-- Record excerpts follows --

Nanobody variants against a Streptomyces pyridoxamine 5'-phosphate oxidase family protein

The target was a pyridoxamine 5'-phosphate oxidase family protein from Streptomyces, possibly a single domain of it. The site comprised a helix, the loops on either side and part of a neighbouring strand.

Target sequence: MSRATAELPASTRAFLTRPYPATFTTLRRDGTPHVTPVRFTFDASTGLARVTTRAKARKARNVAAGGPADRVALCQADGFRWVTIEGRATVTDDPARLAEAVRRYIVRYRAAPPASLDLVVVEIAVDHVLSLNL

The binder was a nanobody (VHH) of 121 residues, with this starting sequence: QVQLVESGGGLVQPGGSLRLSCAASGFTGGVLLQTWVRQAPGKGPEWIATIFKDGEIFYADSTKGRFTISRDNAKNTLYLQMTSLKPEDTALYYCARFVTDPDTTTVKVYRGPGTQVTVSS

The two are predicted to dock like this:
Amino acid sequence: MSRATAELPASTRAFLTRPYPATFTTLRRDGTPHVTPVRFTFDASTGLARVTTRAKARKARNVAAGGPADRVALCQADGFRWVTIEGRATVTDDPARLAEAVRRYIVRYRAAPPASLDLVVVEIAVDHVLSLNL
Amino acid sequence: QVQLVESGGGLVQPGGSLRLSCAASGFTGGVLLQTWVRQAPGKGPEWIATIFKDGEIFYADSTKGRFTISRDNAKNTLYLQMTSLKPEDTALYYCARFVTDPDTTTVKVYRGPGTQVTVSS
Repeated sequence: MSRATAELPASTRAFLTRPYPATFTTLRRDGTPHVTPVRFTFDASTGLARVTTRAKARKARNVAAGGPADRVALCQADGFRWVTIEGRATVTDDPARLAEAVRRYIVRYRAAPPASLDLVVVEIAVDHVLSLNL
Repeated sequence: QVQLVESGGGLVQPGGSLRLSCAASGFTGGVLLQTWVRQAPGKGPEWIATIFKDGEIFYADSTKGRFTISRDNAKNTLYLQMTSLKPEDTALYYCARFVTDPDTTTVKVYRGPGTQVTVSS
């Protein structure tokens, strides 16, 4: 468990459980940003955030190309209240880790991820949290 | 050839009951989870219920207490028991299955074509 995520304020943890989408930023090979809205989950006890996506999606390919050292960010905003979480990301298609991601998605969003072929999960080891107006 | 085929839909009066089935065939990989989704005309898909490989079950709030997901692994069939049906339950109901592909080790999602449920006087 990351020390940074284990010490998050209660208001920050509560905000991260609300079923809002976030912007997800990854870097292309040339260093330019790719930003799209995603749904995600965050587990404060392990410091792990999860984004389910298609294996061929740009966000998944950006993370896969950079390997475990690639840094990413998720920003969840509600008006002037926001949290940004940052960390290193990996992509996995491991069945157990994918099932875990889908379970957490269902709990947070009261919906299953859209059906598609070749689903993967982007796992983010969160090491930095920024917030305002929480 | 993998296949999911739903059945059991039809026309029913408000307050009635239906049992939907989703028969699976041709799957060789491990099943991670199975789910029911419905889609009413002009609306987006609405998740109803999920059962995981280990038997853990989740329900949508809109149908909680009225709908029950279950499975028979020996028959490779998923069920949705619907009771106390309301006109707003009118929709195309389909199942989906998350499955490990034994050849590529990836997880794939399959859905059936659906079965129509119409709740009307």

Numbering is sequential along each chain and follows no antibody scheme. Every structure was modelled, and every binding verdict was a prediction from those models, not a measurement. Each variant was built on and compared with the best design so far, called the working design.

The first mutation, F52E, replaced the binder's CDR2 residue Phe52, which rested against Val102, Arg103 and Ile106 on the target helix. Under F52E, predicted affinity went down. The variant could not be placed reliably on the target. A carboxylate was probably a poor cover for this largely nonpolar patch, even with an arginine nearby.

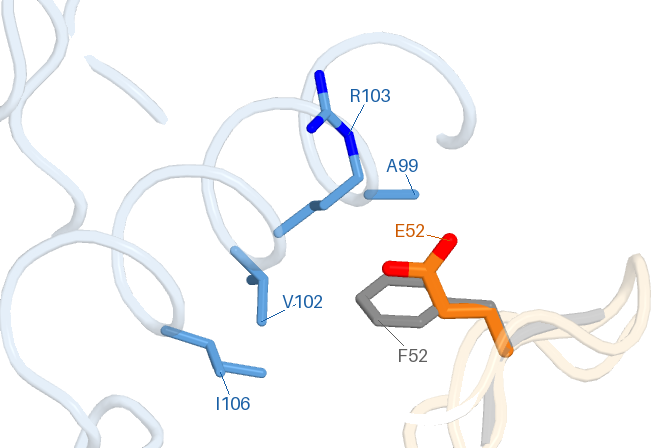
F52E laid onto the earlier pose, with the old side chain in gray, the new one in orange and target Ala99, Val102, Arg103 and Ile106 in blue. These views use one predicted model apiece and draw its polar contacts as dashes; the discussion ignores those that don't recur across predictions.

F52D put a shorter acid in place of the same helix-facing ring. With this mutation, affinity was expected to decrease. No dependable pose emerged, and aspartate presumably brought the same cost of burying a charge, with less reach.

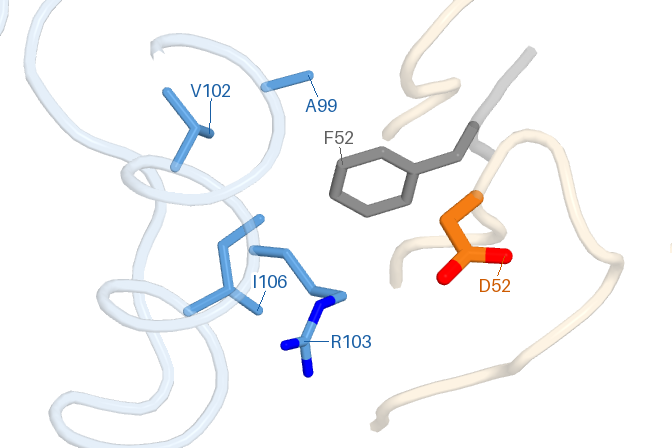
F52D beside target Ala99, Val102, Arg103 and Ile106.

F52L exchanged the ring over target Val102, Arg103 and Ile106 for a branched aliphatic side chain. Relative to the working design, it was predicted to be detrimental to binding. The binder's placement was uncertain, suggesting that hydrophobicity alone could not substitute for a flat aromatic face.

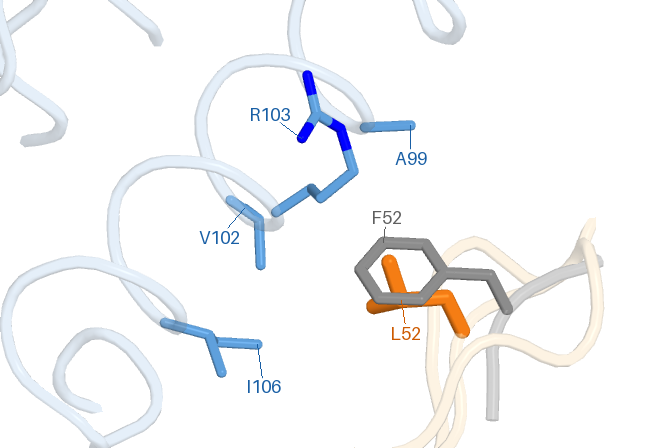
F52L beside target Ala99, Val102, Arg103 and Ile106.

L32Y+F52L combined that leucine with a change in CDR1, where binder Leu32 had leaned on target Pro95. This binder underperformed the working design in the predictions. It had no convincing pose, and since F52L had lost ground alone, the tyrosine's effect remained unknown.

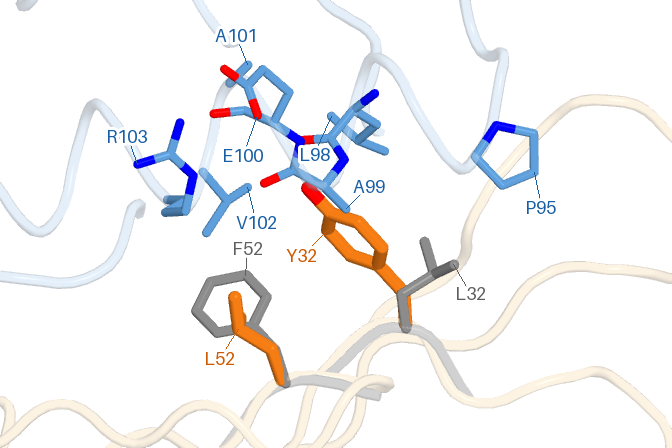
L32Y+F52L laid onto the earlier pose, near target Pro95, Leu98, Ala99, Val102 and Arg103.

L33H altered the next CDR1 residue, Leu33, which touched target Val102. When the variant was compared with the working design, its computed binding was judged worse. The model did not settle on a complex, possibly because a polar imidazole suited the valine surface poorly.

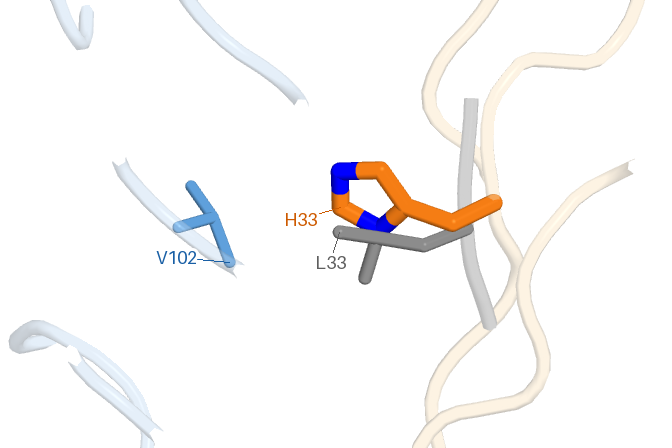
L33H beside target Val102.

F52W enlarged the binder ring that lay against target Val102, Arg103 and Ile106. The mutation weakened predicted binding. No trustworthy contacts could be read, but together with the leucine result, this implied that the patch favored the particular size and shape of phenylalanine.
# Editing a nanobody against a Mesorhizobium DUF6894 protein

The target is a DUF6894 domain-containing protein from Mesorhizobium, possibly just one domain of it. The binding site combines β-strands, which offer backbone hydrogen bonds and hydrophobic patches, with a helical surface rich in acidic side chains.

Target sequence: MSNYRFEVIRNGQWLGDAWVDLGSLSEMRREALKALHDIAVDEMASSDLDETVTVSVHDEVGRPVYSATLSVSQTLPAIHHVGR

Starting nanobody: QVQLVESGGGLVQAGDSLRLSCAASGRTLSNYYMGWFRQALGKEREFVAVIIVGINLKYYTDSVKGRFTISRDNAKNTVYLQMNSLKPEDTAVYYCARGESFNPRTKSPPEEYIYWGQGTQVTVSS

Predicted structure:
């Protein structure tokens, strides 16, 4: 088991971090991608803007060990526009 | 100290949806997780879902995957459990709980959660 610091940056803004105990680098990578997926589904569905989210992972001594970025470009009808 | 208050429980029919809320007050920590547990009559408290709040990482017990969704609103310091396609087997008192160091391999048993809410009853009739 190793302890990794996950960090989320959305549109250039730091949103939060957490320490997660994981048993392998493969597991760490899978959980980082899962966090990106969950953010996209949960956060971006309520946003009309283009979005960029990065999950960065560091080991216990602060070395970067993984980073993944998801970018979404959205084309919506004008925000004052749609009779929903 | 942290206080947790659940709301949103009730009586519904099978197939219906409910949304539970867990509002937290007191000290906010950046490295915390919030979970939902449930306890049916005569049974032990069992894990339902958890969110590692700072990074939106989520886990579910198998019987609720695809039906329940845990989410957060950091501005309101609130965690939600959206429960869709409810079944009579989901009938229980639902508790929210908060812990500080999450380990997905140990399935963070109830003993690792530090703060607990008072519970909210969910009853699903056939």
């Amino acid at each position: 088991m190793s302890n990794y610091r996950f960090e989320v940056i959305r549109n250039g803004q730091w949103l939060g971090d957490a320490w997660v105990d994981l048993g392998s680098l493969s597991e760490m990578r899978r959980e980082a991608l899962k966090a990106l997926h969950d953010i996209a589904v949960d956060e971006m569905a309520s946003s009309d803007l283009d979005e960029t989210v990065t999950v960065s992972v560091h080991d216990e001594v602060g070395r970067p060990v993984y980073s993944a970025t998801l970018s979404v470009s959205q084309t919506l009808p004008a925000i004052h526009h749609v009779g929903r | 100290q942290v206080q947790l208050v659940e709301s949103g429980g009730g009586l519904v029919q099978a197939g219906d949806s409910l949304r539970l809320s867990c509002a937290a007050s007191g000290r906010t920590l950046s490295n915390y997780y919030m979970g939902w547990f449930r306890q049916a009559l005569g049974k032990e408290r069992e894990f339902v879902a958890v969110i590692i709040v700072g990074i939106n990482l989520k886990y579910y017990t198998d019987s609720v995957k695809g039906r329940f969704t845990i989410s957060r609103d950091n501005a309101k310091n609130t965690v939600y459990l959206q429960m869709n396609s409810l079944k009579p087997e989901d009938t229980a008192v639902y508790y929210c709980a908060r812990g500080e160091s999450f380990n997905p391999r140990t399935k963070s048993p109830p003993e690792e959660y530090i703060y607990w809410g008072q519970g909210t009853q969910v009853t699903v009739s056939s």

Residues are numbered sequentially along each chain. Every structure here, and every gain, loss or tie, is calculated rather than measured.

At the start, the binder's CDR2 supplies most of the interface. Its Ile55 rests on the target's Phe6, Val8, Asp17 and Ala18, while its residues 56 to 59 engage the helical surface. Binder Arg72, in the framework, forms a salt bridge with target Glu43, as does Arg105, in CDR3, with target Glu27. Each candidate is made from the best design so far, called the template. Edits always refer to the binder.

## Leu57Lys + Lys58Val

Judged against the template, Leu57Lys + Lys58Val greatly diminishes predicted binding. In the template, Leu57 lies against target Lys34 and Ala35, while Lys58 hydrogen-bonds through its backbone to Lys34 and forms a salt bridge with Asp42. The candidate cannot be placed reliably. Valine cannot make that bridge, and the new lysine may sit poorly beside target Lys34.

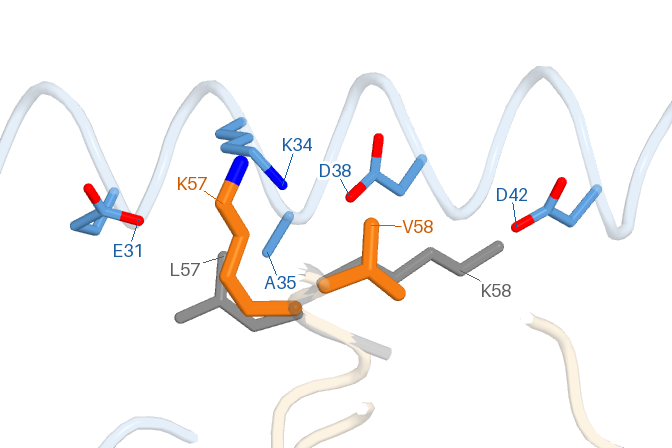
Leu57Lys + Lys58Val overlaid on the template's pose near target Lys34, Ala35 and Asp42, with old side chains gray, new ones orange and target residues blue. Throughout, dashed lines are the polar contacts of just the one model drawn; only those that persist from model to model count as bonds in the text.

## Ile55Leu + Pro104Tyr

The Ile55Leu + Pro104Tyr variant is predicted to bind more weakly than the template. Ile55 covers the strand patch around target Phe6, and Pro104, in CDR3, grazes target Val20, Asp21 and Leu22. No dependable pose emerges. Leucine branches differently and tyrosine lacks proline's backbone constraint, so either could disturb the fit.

-- Record excerpts concluded --

Your instructions: Look through the material for "Every". Copy each line that has it.

Written answer:
Numbering is sequential along each chain and follows no antibody scheme. Every structure was modelled, and every binding verdict was a prediction from those models, not a measurement. Each variant was built on and compared with the best design so far, called the working design.
Residues are numbered sequentially along each chain. Every structure here, and every gain, loss or tie, is calculated rather than measured.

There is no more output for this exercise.